The table below shows the results for \(p\) = 0.3, 0.4, \(\ldots\), 0.7 with 8 heads in a row.
| p | \(\mu\) | \(\sigma\) |
|---|---|---|
| 0.3 | 21,772 | 21,765 |
| 0.4 | 2,541 | 2,535 |
| 0.5 | 510 | 503 |
| 0.6 | 146 | 140 |
| 0.7 | 54 | 48 |
From the table we see that for a fair coin, the mean number of tosses for getting 8 heads in a row is 510. Note that the standard deviation is comparable to the mean, being less than the mean by only 6 or 7 for each probability in the table.
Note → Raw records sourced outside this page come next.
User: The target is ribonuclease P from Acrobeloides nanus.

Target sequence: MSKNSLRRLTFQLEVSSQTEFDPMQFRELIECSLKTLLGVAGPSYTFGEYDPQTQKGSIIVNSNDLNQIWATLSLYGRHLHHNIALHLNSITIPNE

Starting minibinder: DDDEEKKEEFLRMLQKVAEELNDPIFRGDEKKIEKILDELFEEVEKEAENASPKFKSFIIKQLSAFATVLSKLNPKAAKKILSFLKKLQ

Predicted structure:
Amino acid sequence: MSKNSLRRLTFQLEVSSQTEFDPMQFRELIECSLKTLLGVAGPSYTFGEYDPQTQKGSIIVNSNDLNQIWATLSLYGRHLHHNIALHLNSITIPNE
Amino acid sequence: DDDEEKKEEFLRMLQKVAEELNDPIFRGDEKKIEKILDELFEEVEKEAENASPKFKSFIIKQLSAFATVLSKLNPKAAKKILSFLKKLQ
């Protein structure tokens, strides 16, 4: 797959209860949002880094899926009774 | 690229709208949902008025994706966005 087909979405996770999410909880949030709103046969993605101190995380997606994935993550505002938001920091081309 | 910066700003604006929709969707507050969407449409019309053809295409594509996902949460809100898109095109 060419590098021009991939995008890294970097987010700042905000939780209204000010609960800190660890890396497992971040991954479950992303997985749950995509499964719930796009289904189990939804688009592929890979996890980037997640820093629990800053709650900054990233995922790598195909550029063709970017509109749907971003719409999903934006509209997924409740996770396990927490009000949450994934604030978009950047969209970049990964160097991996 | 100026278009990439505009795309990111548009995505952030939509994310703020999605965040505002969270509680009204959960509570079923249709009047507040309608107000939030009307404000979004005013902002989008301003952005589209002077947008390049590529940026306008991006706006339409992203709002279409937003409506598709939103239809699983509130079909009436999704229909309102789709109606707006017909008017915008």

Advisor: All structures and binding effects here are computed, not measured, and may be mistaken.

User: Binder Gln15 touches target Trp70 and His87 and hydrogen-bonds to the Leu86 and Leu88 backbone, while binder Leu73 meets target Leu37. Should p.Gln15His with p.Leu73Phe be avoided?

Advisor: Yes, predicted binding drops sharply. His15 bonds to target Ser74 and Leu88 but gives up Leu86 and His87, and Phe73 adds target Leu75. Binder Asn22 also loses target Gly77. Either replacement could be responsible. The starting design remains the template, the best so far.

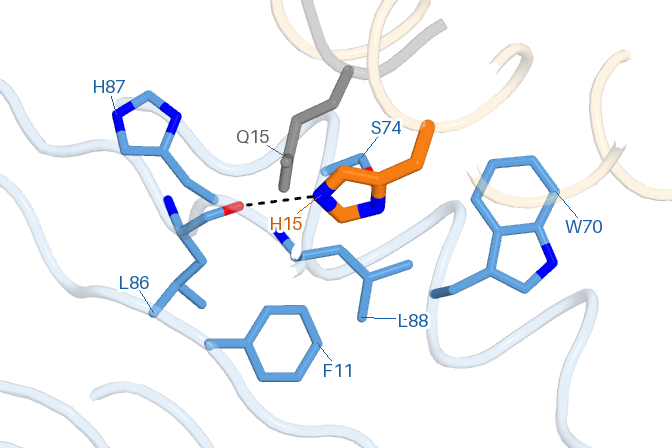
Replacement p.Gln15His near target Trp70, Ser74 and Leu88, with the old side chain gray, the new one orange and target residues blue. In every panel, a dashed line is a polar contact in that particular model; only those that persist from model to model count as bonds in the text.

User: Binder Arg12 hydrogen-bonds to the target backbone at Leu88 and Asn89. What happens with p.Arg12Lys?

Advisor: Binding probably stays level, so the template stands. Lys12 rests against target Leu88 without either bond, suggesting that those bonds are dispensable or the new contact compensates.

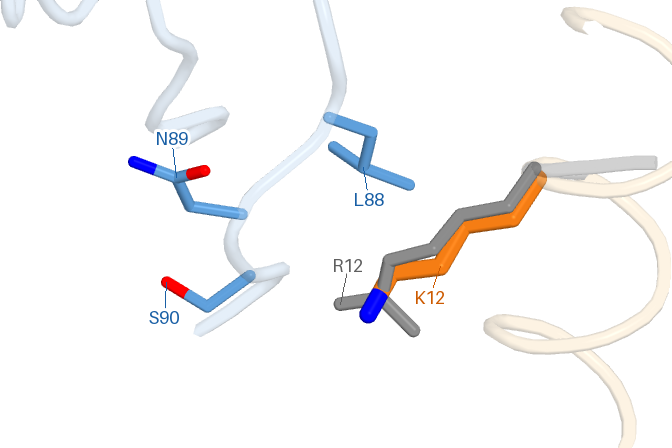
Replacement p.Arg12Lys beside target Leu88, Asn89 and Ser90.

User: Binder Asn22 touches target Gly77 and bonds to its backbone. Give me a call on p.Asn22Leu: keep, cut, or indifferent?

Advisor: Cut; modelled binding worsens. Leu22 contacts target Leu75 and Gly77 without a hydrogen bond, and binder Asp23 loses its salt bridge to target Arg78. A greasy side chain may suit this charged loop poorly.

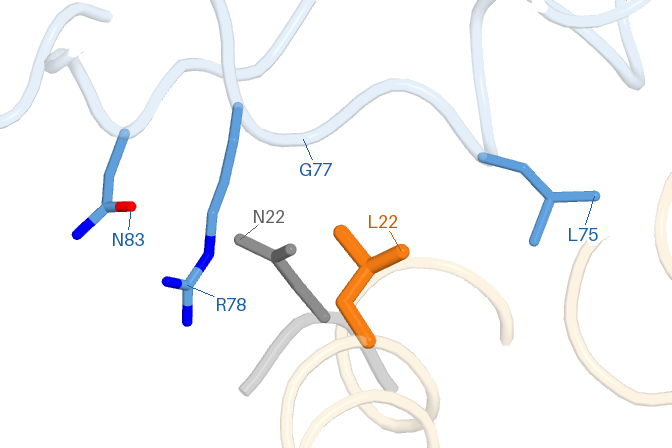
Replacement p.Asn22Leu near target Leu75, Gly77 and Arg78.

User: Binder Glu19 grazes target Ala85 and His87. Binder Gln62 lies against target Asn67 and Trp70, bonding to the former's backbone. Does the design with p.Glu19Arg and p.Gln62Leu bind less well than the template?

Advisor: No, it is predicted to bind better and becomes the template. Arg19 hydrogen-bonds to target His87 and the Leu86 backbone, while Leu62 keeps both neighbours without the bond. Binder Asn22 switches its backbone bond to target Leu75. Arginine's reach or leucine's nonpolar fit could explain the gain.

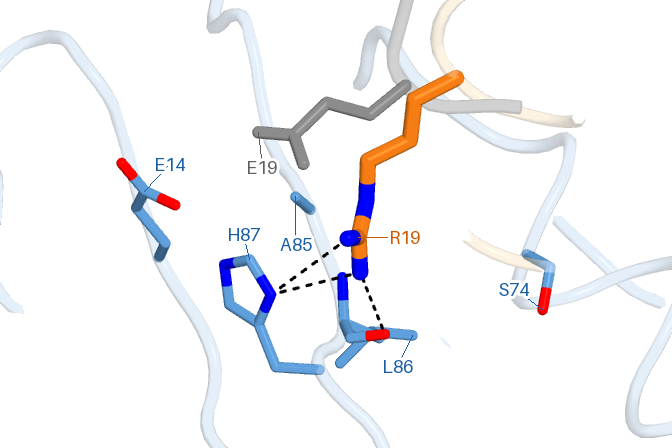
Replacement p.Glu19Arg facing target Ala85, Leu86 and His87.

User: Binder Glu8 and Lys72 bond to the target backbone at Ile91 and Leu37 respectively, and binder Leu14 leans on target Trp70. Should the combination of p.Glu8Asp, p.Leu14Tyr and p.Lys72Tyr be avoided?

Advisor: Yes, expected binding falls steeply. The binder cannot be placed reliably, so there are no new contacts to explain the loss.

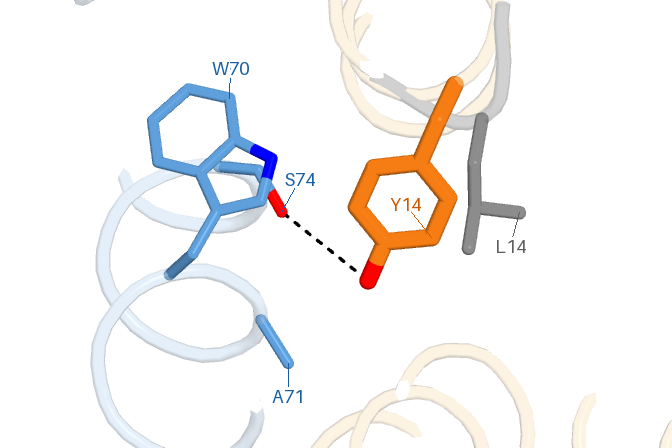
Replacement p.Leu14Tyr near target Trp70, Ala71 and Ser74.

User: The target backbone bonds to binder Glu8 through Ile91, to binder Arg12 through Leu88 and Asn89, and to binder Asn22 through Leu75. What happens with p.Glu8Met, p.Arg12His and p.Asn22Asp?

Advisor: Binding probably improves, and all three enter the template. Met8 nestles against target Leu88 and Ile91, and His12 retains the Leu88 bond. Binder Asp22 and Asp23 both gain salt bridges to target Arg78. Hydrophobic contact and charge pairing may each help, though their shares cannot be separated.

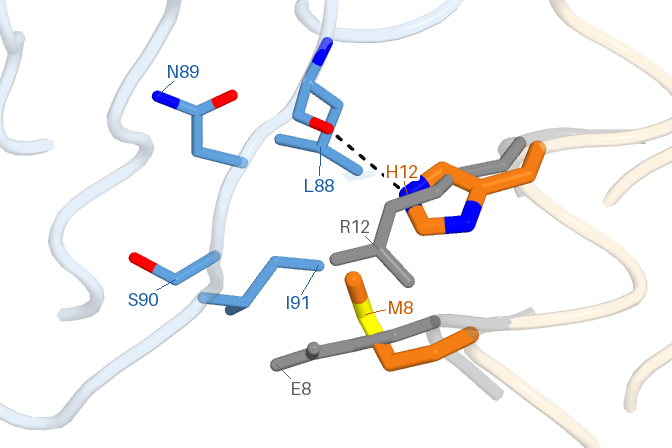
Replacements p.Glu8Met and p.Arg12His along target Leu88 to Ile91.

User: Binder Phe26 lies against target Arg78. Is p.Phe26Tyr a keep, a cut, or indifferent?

This implies that the first 8 coin tosses could be 8 heads in a row, but it's unlikely unless the coin is heavily biased toward heads.
The QuantWolf Coin Toss Runs Calculator will calculate the mean given probability of heads and run length.
The above formulas and more are found in our book The Coin Toss: The Hydrogen Atom of Probability.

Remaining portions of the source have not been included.